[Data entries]
*** Block opens ***
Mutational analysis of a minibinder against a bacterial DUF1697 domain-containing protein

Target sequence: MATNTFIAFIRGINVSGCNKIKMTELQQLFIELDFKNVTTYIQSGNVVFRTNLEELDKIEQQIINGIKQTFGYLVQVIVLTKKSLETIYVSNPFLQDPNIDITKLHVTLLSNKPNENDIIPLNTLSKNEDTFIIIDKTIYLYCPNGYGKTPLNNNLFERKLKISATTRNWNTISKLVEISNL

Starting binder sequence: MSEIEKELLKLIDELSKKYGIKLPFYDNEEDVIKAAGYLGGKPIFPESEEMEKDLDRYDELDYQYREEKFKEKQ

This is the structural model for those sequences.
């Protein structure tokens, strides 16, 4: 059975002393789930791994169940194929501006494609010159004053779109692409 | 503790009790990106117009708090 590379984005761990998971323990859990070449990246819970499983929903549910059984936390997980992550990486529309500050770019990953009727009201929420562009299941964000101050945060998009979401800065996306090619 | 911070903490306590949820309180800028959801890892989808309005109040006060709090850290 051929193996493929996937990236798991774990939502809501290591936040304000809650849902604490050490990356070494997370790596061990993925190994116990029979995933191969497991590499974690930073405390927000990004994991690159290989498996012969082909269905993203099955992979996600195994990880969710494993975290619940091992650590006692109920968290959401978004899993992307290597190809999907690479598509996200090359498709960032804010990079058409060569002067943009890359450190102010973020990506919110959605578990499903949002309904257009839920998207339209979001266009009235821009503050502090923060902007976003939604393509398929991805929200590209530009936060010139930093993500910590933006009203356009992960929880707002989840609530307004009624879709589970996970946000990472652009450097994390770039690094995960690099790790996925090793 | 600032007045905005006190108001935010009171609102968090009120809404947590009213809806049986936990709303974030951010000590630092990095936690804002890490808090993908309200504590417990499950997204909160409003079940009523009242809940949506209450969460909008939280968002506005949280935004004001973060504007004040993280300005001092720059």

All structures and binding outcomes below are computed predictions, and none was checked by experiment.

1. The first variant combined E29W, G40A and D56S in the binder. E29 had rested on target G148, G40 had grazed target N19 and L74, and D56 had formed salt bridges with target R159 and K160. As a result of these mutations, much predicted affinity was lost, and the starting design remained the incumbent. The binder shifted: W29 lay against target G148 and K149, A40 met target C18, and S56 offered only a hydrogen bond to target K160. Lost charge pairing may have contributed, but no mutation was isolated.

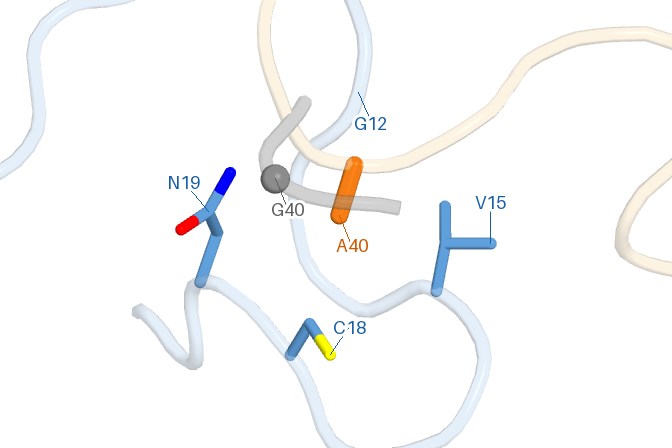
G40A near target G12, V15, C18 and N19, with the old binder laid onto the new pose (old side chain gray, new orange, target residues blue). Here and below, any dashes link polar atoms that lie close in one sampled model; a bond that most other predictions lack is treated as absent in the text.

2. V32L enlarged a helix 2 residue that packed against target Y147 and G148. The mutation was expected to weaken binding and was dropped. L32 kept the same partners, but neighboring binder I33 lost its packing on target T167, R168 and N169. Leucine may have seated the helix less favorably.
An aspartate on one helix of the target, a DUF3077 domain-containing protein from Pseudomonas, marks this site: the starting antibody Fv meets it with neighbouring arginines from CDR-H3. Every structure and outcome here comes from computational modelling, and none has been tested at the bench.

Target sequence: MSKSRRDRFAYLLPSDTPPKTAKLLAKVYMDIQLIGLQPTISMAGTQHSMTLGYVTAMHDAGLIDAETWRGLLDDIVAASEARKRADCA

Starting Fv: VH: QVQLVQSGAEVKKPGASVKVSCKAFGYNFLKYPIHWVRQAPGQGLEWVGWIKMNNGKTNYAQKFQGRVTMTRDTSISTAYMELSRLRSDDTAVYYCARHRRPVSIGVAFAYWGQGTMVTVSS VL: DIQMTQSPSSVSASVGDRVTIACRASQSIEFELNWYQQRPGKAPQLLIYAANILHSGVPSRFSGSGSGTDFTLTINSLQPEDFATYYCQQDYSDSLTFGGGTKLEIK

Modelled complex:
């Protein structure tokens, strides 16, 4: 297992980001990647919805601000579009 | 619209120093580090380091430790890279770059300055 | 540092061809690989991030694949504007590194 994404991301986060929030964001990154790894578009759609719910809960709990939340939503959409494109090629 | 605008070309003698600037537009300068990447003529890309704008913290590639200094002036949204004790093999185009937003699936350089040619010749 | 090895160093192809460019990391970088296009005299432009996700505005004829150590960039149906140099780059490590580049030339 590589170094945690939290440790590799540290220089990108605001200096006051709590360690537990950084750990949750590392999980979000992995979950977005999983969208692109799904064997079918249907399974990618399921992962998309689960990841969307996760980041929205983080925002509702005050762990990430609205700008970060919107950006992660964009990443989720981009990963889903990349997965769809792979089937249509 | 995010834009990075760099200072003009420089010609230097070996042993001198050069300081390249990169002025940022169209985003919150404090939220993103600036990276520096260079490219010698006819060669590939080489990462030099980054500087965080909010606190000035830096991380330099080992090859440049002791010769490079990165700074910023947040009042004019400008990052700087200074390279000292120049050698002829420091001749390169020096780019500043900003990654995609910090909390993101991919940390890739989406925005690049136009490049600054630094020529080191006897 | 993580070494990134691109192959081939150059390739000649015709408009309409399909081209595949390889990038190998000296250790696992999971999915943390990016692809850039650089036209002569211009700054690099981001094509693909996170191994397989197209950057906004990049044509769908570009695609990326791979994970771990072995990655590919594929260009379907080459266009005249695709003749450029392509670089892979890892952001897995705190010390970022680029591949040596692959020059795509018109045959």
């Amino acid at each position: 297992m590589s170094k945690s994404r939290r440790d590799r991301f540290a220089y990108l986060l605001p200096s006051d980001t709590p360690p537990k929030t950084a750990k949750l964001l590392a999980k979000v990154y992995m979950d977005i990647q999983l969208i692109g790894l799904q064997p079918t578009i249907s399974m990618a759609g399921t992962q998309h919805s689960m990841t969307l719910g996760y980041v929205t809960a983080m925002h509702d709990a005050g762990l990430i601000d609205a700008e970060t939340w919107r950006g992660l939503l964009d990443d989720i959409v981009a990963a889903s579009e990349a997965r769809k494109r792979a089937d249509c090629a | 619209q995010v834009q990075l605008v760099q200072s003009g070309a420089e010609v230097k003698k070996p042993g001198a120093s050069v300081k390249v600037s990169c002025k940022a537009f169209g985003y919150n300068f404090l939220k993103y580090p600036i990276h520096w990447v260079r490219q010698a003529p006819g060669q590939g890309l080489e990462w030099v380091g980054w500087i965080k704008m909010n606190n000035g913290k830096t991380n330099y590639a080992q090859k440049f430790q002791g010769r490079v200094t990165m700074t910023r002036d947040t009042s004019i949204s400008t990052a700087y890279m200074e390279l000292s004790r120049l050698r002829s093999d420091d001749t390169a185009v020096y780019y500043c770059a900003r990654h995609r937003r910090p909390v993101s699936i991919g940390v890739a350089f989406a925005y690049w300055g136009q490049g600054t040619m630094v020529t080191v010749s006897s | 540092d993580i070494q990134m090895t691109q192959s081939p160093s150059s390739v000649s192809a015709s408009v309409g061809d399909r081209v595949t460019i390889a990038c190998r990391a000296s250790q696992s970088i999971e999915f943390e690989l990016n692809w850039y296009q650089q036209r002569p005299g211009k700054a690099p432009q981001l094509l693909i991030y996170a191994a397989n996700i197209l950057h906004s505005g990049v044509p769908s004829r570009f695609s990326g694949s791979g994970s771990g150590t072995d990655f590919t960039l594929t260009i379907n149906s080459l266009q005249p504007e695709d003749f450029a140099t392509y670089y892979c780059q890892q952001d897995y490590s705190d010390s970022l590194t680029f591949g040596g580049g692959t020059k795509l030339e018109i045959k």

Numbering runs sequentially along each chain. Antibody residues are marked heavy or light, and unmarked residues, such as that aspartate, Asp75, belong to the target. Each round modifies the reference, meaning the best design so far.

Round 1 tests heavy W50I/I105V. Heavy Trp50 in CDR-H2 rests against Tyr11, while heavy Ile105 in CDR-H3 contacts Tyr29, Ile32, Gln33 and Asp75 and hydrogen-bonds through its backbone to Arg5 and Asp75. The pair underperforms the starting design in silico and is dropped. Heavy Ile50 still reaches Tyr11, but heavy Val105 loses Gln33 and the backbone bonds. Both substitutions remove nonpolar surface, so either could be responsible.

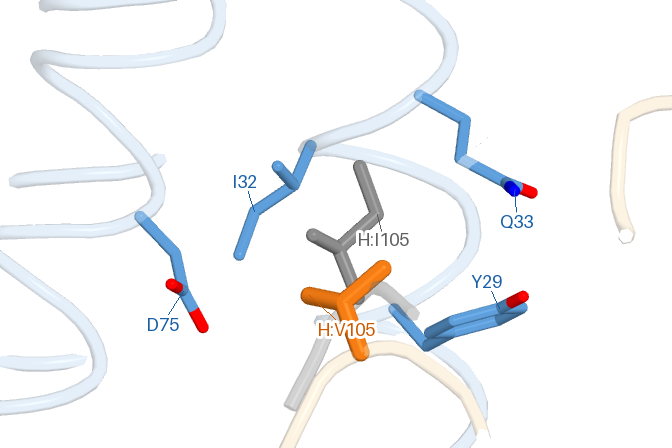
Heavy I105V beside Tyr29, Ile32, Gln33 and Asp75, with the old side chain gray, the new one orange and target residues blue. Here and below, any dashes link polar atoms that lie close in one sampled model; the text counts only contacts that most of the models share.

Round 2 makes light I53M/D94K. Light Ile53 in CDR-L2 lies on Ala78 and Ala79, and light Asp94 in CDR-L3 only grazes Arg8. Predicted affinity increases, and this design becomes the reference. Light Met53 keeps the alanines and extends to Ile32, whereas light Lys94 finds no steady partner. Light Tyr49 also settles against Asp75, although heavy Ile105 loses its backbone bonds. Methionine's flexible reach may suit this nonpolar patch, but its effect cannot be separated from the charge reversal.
*** Block closes ***
__EXERCISE BRIEF__.
Produce only the lines from the line containing "This is the" through the line containing "All structures and", inclusive of both, exactly as they stand in the entries above.

__WRITTEN ANSWER__.
This is the structural model for those sequences.
């Protein structure tokens, strides 16, 4: 059975002393789930791994169940194929501006494609010159004053779109692409 | 503790009790990106117009708090 590379984005761990998971323990859990070449990246819970499983929903549910059984936390997980992550990486529309500050770019990953009727009201929420562009299941964000101050945060998009979401800065996306090619 | 911070903490306590949820309180800028959801890892989808309005109040006060709090850290 051929193996493929996937990236798991774990939502809501290591936040304000809650849902604490050490990356070494997370790596061990993925190994116990029979995933191969497991590499974690930073405390927000990004994991690159290989498996012969082909269905993203099955992979996600195994990880969710494993975290619940091992650590006692109920968290959401978004899993992307290597190809999907690479598509996200090359498709960032804010990079058409060569002067943009890359450190102010973020990506919110959605578990499903949002309904257009839920998207339209979001266009009235821009503050502090923060902007976003939604393509398929991805929200590209530009936060010139930093993500910590933006009203356009992960929880707002989840609530307004009624879709589970996970946000990472652009450097994390770039690094995960690099790790996925090793 | 600032007045905005006190108001935010009171609102968090009120809404947590009213809806049986936990709303974030951010000590630092990095936690804002890490808090993908309200504590417990499950997204909160409003079940009523009242809940949506209450969460909008939280968002506005949280935004004001973060504007004040993280300005001092720059």

All structures and binding outcomes below are computed predictions, and none was checked by experiment.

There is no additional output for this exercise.